Very often, personal prejudices override the compulsions of merit in the appointment and elevation of judges. The iconic judge AP Shah, former chief justice of the Delhi High Court and Law Commission chairman, could not make it to the Supreme Court because of personal opposition from Chief Justice SH Kapadia.

Another lawyer of eminence, Gopal Subramaniam, who was also headed for the Supreme Court along with Rohinton Nariman, AK Goel, and Arun Mishra, was stopped dead in his tracks by a blizzard of bad publicity engineered in the press about him by the Executive branch.

Subramaniam threw in the towel: He asked his name be withdrawn rather than face what his supporters say was a dirty tricks campaign. These same supporters also secretly wonder whether the Collegium could have been more active in championing his cause.
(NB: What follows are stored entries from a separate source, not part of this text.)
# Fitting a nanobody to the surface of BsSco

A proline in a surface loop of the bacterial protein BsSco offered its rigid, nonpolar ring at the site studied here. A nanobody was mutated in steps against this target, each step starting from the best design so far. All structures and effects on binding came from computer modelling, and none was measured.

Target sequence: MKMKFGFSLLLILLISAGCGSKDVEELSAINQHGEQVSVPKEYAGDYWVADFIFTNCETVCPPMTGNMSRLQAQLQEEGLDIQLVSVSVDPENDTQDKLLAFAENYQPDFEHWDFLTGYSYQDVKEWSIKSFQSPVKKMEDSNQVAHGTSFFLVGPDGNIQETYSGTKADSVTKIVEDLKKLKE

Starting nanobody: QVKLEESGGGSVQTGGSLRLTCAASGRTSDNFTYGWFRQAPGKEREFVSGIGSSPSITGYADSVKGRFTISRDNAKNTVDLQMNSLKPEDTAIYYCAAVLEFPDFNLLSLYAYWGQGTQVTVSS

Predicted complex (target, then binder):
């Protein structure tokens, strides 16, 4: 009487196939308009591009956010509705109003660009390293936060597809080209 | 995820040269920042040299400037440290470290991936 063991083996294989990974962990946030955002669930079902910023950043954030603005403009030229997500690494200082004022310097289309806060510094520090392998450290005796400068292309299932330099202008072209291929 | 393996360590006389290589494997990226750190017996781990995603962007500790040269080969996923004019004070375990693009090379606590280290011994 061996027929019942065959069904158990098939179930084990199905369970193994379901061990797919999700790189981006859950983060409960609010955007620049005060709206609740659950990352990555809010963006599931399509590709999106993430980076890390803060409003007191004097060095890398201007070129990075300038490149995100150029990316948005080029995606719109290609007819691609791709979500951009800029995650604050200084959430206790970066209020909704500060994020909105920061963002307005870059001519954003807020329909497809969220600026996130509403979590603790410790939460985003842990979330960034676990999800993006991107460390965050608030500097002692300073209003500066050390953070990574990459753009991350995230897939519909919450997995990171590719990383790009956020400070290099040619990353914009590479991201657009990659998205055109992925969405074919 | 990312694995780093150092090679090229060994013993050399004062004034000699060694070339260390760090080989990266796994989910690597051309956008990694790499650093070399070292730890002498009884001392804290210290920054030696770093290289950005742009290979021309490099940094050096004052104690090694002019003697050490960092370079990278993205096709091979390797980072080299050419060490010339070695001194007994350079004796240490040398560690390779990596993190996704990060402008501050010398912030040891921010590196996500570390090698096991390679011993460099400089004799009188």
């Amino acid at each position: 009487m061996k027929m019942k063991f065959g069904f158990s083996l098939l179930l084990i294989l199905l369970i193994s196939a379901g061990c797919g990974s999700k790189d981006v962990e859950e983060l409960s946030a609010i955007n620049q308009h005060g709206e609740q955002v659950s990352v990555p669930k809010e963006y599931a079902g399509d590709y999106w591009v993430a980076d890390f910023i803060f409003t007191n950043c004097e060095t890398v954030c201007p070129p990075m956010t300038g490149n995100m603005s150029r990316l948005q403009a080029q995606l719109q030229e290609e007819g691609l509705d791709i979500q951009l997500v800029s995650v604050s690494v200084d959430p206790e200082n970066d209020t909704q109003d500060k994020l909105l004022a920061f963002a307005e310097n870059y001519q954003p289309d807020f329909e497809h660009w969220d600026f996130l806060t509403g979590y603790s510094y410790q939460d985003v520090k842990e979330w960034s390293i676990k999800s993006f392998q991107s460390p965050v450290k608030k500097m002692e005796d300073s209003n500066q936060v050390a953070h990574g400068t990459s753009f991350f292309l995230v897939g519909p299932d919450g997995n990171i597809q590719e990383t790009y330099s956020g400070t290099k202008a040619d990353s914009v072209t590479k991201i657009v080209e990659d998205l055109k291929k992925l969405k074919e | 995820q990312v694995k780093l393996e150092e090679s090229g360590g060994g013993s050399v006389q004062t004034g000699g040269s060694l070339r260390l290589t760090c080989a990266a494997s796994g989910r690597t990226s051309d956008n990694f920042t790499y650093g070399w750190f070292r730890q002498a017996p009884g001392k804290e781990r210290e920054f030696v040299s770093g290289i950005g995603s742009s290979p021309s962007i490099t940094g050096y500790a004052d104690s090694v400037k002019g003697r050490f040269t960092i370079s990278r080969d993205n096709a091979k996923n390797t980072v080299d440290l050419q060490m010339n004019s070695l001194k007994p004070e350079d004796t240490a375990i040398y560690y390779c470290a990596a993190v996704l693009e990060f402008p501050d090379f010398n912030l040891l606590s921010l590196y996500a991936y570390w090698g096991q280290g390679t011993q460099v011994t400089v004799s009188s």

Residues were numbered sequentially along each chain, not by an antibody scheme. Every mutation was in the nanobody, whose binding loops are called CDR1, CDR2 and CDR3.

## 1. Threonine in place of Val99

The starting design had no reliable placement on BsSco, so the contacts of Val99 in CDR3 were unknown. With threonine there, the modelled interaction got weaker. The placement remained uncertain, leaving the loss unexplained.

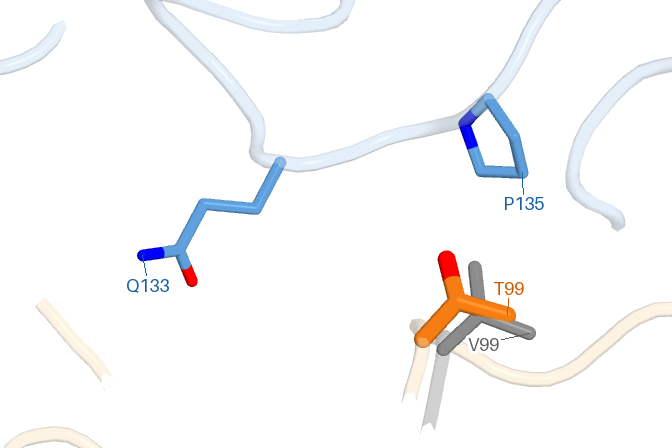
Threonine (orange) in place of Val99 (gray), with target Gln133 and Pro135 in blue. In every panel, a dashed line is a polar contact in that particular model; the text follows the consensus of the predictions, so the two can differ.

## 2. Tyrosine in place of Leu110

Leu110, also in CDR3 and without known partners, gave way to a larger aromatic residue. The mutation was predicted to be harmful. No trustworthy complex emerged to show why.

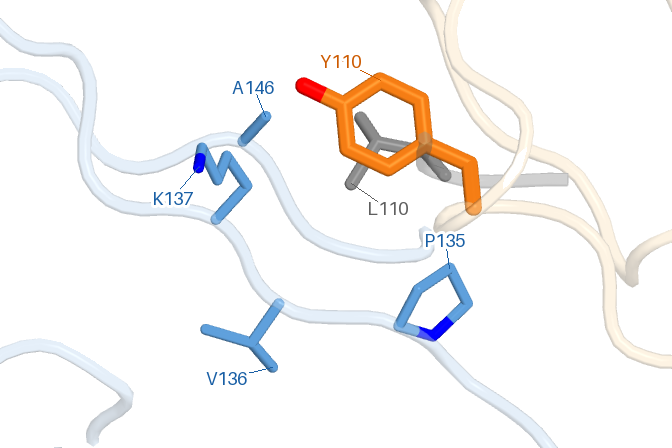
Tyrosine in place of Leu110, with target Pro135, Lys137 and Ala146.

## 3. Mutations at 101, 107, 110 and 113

While there are those who openly praise Justice Ranjan Gogoi for his role in the “four-judge mutiny” staged at Justice Chelameswar’s house, others contrast this with the former’s treatment of Justice Markandey Katju, a former Supreme Court judge. In an unprecedented move, he was served a contempt notice and personally summoned by a bench headed by Justice Gogoi because of his outspoken criticism of judicial behaviour in a controversial case.

Justice Chelameswar also caused a flutter when he refused to hear a petition calling for a new system of rostering instead of the chief justice assigning cases. He said he was about to retire and didn’t want “another reversal” of his order within 24 hours. “You know my difficulty, you understand my problem,” the judge said when lawyer Prashant Bhushan asked him to take up the petition by his father Shanti Bhushan. But insiders indicate that Justice Chelameswar was fully aware in advance that this matter would come to him, and his stance was merely “role-playing”.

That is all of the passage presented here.